WORK TO COMPLETE ->
Return each line of the listing that follows in which the string "Designing" can be found.

_ _ _ _

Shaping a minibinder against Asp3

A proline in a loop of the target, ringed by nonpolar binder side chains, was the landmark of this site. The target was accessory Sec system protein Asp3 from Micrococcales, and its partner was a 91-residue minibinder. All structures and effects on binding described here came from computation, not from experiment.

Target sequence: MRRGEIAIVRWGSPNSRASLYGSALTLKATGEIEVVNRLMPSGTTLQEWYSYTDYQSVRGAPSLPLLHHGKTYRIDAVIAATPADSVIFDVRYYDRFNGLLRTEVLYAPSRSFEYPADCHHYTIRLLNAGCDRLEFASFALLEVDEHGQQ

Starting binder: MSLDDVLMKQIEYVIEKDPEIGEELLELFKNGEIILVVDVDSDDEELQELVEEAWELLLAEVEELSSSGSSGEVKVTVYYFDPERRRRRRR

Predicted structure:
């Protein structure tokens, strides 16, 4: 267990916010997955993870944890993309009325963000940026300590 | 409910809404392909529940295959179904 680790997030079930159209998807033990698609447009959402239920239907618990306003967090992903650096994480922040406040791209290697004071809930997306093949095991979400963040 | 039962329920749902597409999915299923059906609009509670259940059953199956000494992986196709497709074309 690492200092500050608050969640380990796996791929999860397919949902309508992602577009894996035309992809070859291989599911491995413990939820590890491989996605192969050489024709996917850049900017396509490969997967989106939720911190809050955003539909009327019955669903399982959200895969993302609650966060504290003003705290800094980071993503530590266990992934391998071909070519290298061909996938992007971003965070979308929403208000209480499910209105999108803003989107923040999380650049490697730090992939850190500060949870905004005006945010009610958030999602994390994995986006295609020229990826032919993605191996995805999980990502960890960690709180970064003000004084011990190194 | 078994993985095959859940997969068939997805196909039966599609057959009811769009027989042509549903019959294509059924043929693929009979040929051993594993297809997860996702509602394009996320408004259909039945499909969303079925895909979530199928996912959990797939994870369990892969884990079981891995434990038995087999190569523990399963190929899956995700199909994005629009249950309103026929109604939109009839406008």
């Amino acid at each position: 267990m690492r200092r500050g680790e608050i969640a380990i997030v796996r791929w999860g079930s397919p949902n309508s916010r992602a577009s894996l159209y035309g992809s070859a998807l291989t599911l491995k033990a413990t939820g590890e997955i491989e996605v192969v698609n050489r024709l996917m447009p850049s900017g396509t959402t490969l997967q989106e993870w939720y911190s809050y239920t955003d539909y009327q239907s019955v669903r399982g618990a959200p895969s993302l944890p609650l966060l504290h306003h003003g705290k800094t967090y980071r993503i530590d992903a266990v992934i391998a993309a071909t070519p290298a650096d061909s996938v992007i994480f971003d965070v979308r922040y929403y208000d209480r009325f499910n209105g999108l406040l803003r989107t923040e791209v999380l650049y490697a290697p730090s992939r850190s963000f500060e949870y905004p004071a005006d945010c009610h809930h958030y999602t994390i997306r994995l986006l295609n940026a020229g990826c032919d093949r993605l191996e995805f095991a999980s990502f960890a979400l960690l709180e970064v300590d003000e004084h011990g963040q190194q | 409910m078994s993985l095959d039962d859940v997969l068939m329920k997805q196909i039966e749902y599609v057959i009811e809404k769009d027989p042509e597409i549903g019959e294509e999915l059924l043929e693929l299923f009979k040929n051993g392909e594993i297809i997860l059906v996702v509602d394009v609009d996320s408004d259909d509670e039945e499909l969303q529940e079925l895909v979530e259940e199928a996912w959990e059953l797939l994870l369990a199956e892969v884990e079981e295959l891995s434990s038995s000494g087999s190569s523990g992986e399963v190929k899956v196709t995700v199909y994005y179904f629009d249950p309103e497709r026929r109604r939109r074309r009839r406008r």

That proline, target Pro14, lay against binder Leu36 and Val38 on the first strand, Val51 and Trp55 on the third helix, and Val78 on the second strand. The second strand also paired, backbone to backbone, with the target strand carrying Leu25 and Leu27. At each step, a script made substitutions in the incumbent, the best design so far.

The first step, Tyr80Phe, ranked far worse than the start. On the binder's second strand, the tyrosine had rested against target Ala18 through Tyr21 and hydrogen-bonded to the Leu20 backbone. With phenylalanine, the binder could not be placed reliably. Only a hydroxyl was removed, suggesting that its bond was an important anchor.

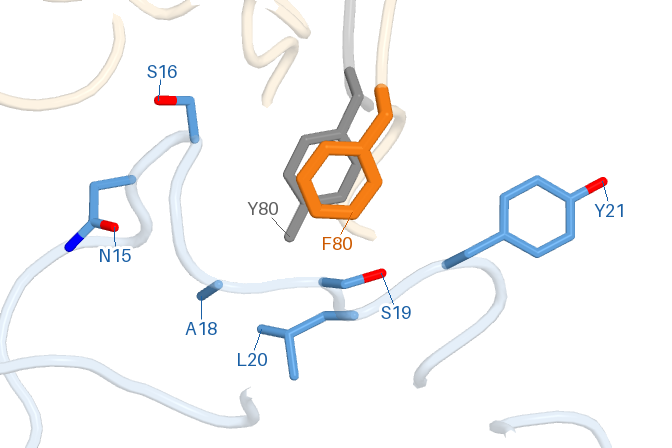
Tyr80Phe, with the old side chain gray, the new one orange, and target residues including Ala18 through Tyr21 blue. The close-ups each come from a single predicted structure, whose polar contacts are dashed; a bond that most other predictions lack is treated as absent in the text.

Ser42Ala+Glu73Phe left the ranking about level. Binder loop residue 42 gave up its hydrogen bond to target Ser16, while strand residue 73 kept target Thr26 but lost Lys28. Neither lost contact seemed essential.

_ _ _ _

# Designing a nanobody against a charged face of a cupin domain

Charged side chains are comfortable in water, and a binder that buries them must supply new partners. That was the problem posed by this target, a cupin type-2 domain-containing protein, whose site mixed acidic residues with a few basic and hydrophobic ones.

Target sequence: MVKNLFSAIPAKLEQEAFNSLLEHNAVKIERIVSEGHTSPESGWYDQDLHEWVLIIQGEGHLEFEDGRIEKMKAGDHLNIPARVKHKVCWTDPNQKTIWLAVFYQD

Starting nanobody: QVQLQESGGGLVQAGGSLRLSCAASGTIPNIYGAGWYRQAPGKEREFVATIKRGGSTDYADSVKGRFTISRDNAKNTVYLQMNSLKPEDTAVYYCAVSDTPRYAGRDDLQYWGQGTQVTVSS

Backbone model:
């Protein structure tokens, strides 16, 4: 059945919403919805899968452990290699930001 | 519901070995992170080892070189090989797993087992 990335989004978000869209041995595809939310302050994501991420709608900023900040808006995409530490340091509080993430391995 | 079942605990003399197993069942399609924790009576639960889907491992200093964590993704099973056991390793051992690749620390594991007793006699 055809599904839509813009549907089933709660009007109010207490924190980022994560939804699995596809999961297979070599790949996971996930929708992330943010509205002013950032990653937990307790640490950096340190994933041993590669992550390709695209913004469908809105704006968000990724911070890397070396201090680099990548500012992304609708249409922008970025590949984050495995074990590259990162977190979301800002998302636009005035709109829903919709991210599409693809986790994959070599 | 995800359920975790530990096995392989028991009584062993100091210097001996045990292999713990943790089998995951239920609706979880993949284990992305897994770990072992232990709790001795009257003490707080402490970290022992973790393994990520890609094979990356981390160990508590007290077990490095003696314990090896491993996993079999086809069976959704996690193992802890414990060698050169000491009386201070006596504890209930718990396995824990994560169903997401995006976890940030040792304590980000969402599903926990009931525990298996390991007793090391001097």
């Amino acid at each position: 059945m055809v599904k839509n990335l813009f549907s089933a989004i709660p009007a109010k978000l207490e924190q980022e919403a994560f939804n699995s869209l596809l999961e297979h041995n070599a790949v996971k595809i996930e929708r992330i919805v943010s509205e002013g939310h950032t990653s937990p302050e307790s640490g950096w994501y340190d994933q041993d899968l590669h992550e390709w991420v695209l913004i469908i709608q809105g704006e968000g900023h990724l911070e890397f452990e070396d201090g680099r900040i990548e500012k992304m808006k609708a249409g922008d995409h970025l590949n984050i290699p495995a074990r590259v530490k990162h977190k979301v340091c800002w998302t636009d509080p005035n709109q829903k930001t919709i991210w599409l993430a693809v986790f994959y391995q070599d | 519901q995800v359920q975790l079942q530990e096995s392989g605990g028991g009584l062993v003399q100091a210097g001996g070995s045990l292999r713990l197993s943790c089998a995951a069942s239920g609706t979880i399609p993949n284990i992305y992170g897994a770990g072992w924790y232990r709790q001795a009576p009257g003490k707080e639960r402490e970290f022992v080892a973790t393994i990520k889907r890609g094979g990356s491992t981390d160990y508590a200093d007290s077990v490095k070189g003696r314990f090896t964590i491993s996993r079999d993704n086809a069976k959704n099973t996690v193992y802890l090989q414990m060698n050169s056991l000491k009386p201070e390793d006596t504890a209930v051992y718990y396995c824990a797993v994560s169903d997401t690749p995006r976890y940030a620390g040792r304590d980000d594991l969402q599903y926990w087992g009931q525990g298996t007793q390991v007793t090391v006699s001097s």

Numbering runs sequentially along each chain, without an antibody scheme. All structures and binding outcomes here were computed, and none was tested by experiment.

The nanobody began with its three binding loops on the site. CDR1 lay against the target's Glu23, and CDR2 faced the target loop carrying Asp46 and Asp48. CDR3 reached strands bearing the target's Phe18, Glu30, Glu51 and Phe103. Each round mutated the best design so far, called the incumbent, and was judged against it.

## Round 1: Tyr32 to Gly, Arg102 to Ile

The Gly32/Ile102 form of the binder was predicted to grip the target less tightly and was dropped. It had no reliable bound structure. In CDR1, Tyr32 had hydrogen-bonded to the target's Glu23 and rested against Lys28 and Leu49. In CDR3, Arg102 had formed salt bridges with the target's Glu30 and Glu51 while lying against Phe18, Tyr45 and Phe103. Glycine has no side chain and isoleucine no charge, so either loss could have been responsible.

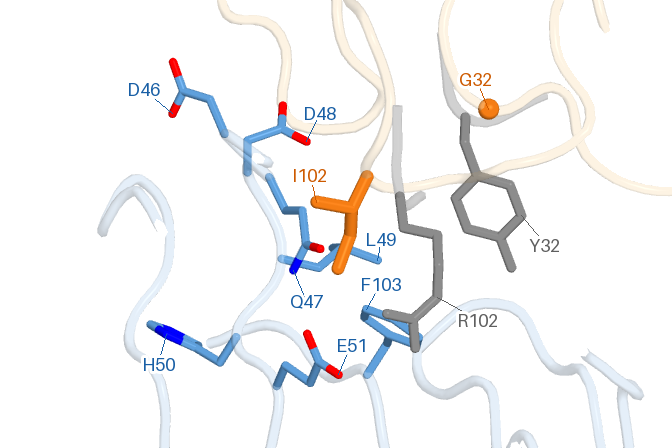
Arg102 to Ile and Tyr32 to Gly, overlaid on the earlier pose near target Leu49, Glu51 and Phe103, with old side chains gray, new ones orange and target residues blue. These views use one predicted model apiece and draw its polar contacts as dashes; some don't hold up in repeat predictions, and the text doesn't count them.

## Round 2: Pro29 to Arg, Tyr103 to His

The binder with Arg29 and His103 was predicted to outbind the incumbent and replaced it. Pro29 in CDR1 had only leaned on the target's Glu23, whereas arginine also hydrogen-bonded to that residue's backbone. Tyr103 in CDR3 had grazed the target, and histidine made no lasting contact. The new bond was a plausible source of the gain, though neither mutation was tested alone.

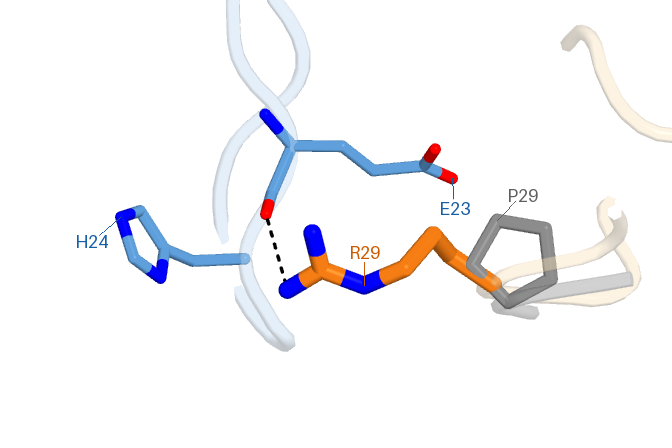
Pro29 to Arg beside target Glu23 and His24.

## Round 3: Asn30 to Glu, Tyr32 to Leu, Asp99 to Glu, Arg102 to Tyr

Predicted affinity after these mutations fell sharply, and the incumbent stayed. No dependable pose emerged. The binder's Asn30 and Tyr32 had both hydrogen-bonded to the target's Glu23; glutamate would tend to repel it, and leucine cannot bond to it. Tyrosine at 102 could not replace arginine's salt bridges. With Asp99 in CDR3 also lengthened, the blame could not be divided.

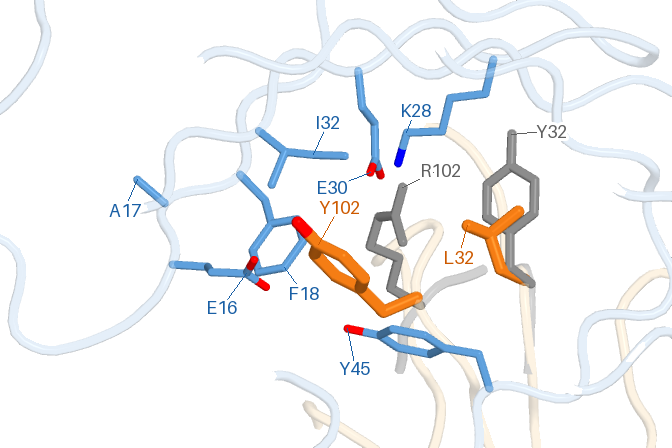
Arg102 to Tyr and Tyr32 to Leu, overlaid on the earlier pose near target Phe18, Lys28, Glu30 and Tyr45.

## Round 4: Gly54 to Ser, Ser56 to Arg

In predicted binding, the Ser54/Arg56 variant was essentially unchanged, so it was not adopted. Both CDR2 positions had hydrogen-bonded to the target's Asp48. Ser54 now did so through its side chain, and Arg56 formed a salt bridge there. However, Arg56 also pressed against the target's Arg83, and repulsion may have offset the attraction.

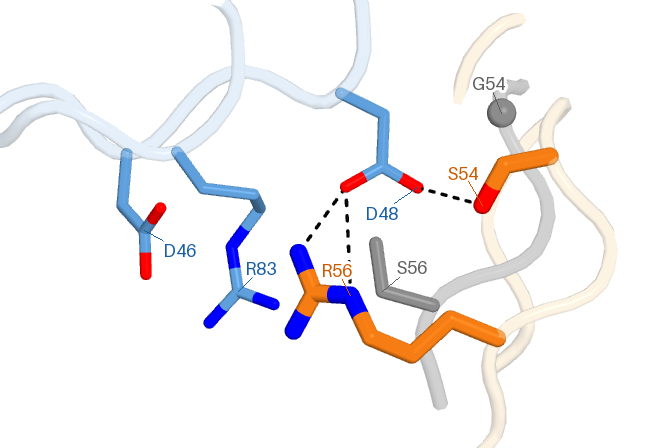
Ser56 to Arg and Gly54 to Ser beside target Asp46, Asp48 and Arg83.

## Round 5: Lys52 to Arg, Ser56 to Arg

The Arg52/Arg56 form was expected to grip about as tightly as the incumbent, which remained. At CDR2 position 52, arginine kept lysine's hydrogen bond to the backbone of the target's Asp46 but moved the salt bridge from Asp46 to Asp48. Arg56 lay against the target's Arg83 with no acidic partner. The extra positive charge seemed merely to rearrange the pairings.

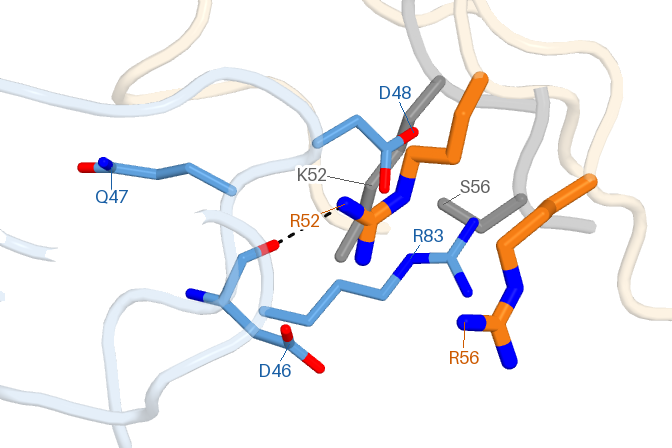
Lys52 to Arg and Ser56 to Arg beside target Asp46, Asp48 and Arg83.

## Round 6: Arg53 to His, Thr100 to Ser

_ _ _ _

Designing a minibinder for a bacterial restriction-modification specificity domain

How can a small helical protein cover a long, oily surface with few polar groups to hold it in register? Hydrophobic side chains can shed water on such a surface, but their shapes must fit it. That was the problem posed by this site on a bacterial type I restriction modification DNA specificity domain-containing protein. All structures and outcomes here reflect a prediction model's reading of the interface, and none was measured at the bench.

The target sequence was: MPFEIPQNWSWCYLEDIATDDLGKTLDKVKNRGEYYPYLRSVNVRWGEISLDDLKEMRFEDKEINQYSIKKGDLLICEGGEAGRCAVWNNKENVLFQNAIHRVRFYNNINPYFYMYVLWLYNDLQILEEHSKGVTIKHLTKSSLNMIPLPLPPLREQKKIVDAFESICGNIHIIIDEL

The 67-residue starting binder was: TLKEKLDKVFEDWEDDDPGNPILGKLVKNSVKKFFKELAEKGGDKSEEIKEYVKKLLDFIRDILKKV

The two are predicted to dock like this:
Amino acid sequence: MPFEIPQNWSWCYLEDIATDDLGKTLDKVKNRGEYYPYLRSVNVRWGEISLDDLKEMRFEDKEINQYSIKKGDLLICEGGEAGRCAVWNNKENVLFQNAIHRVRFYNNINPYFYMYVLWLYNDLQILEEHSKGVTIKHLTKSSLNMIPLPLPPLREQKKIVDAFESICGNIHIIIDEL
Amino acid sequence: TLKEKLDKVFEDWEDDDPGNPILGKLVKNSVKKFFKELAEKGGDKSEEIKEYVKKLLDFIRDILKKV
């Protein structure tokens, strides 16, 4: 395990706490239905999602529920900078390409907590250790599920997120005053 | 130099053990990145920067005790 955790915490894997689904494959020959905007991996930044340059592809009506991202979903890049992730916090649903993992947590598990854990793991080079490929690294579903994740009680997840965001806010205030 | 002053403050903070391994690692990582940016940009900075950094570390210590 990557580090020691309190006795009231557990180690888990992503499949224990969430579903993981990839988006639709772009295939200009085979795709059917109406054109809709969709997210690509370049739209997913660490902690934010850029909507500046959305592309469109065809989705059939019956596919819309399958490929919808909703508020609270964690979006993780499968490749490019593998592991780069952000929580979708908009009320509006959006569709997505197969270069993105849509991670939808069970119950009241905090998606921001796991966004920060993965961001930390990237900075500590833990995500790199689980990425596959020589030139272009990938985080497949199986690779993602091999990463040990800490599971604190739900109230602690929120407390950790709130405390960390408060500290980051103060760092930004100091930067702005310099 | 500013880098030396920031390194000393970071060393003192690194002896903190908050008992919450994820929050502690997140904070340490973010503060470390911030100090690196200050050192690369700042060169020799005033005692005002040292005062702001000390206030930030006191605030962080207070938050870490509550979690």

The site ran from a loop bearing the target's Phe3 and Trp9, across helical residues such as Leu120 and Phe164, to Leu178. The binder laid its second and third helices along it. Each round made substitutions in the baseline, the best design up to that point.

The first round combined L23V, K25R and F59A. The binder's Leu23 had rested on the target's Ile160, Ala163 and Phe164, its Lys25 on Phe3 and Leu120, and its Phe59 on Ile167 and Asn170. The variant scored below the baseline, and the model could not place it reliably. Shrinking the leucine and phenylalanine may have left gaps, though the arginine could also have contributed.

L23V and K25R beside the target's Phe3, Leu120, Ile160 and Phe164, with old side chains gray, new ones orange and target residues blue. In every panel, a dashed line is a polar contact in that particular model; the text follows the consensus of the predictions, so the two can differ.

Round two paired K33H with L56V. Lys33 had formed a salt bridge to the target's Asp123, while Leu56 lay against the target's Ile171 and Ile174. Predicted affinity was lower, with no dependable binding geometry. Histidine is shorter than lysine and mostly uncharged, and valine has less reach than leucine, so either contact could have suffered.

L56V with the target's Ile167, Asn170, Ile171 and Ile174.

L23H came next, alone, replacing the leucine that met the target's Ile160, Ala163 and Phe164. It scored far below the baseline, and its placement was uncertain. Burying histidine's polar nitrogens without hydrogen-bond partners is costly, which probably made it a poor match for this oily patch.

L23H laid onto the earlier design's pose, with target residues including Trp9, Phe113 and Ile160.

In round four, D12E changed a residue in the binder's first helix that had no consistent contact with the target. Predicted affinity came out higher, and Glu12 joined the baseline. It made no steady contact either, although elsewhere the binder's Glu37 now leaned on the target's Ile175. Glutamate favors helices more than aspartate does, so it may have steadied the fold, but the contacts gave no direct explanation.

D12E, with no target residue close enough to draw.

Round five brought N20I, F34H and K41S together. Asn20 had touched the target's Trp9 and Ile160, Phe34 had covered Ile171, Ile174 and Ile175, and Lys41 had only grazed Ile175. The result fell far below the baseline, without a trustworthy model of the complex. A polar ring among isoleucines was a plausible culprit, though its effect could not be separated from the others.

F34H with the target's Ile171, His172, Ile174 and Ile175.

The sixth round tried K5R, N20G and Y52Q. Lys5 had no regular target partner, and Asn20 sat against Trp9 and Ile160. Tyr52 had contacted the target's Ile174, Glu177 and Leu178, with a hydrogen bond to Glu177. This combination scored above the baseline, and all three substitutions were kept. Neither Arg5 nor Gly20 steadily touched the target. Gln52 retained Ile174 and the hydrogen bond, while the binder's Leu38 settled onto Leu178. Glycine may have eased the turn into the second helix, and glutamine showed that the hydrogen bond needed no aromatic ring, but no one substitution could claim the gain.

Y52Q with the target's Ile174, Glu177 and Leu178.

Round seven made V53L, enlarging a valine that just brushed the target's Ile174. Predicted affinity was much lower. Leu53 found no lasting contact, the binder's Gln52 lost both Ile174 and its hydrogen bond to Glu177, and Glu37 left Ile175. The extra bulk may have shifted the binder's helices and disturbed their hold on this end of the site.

_ _ _ _

ANSWER FOR THE TASK ->
# Designing a nanobody against a charged face of a cupin domain
Designing a minibinder for a bacterial restriction-modification specificity domain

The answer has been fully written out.